Ryan announced the dismissal of the murder charge against Sullivan on March 1, stating too much time had passed to successfully retry him.
“Given that nearly 33 years has passed since the murder, there has understandably been a diminishment of the health and memory of potential witnesses,” Ryan said. “Additionally, a number of the witnesses who testified at trial have died. As a result, having conducted a thorough review, consonant with our obligations, those facts, coupled with new DNA analysis of physical evidence, establish that the Commonwealth cannot meet its burden to prove the elements of the offense beyond a reasonable doubt.”
In lieu of the new trial, Sullivan was released from prison roughly six years ago and forced to wear an ankle bracelet. However, this is the first time he has been allowed unchecked freedom since he was accused of the murder roughly 33 years ago.
“I feel different,” Sullivan said.
Today, Sullivan is unemployed, but he references his oldest brother, who he said owns a trucking company in Marshfield.
Sullivan talks about family often. He has several nieces and nephews. When asked about them, he lists the name and age of each. The 58-year-old uncle mentions missing out on the opportunity to see a few of them grow up. Today he makes sure to see family every day.
What hurts Sullivan the most is the reality that incarceration caused him to miss out on his mother’s funeral, as well as the funerals of three siblings.
“That’s what bothers me the most out of everything,” Sullivan said.
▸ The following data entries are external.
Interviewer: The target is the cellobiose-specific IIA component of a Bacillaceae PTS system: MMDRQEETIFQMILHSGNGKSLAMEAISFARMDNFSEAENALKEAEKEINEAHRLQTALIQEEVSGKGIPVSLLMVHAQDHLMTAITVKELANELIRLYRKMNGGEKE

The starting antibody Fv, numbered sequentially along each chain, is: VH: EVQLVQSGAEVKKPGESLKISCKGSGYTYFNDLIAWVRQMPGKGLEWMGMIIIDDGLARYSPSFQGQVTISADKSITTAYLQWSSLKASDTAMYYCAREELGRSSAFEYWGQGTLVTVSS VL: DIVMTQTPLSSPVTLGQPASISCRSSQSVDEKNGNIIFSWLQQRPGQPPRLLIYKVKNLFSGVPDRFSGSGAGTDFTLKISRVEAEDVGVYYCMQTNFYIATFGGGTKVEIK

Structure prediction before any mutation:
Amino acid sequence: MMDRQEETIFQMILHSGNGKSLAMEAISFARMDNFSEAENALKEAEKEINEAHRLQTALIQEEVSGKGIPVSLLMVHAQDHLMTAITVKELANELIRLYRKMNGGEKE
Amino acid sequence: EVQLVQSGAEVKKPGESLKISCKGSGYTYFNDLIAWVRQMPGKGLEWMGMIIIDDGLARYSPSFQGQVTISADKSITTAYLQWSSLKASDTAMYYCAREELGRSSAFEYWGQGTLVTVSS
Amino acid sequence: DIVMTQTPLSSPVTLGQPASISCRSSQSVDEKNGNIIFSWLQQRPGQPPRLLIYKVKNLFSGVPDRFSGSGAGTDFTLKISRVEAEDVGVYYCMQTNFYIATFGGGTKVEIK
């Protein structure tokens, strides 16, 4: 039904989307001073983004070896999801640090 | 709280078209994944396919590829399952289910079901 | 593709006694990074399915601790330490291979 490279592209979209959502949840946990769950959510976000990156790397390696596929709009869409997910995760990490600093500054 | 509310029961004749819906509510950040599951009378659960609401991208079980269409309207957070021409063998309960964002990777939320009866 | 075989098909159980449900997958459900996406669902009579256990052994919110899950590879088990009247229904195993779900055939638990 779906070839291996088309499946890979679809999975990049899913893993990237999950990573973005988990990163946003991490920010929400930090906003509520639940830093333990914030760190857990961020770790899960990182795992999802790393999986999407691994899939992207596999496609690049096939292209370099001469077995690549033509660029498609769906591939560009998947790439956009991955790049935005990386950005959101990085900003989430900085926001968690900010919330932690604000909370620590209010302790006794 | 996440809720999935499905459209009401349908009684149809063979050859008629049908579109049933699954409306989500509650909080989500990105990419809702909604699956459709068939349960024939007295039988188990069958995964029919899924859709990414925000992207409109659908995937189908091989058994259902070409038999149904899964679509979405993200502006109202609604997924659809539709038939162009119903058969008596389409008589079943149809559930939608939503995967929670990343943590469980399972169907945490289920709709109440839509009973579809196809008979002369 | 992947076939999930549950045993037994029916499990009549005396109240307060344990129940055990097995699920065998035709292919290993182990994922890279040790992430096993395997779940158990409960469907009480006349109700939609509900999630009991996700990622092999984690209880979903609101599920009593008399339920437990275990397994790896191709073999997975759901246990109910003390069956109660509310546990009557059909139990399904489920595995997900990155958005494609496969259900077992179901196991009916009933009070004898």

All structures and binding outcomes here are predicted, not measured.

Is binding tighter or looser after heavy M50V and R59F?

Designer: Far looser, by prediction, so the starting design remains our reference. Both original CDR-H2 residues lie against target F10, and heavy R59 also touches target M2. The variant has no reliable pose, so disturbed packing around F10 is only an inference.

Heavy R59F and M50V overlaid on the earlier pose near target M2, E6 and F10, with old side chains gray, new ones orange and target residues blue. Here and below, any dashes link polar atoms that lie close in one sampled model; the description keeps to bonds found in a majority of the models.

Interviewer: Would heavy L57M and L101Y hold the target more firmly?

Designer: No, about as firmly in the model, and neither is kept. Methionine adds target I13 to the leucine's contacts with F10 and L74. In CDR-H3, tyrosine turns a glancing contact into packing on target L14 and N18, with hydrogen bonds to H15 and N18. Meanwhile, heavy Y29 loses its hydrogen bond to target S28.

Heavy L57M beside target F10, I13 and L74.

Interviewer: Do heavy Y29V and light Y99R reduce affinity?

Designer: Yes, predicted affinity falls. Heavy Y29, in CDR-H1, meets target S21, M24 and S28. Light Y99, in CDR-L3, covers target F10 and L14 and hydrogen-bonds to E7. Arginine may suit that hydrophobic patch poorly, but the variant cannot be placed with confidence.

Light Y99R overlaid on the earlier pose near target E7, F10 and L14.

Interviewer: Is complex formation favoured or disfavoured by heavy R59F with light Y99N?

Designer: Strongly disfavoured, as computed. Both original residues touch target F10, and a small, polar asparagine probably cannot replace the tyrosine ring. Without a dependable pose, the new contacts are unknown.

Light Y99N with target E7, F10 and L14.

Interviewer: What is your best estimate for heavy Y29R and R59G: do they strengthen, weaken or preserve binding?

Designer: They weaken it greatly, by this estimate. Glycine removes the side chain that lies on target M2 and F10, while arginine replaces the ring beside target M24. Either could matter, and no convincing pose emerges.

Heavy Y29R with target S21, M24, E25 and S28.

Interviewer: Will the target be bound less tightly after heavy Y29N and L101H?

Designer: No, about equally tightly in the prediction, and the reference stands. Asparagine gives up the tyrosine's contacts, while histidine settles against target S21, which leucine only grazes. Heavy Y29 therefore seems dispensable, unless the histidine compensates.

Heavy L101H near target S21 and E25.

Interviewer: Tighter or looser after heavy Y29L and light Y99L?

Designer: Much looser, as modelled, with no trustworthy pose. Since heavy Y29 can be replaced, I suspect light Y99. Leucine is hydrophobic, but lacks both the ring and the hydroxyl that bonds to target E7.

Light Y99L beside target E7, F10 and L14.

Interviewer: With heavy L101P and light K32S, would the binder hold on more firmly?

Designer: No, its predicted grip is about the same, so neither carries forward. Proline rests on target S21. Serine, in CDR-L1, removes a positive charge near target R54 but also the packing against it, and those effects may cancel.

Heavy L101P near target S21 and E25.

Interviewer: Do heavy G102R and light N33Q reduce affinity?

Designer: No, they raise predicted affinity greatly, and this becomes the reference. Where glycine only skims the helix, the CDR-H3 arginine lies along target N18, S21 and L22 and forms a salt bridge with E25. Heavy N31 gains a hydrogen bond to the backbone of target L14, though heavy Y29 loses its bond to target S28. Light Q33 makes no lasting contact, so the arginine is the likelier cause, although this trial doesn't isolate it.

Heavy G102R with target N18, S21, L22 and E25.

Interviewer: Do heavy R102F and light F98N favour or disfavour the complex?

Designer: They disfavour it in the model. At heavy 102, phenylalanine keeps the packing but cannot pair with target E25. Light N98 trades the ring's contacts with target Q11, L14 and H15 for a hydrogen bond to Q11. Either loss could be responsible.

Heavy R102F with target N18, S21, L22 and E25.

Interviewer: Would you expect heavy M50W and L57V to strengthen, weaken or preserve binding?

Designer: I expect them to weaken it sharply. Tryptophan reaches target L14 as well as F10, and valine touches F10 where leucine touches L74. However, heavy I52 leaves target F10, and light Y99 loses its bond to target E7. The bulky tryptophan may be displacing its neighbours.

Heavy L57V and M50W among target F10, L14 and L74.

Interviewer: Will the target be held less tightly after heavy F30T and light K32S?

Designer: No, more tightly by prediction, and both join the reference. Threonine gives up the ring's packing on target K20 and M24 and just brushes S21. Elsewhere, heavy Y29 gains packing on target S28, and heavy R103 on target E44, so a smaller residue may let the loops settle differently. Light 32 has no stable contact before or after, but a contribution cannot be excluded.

Curhan recently shared a photo of himself and Sullivan standing next to each other the day the district attorney’s office announced the murder charge’s dismissal. Both men are smiling.
“He spent a lot of time in prison,” Curhan said. “It’s a very difficult adjustment getting out, but he’s handled it OK.”
According to Curhan, Sullivan has not expressed bitterness or anger for the imprisonment he endured.
“What he has expressed to me is he’s very thankful for every day he’s out of prison,” Curhan said.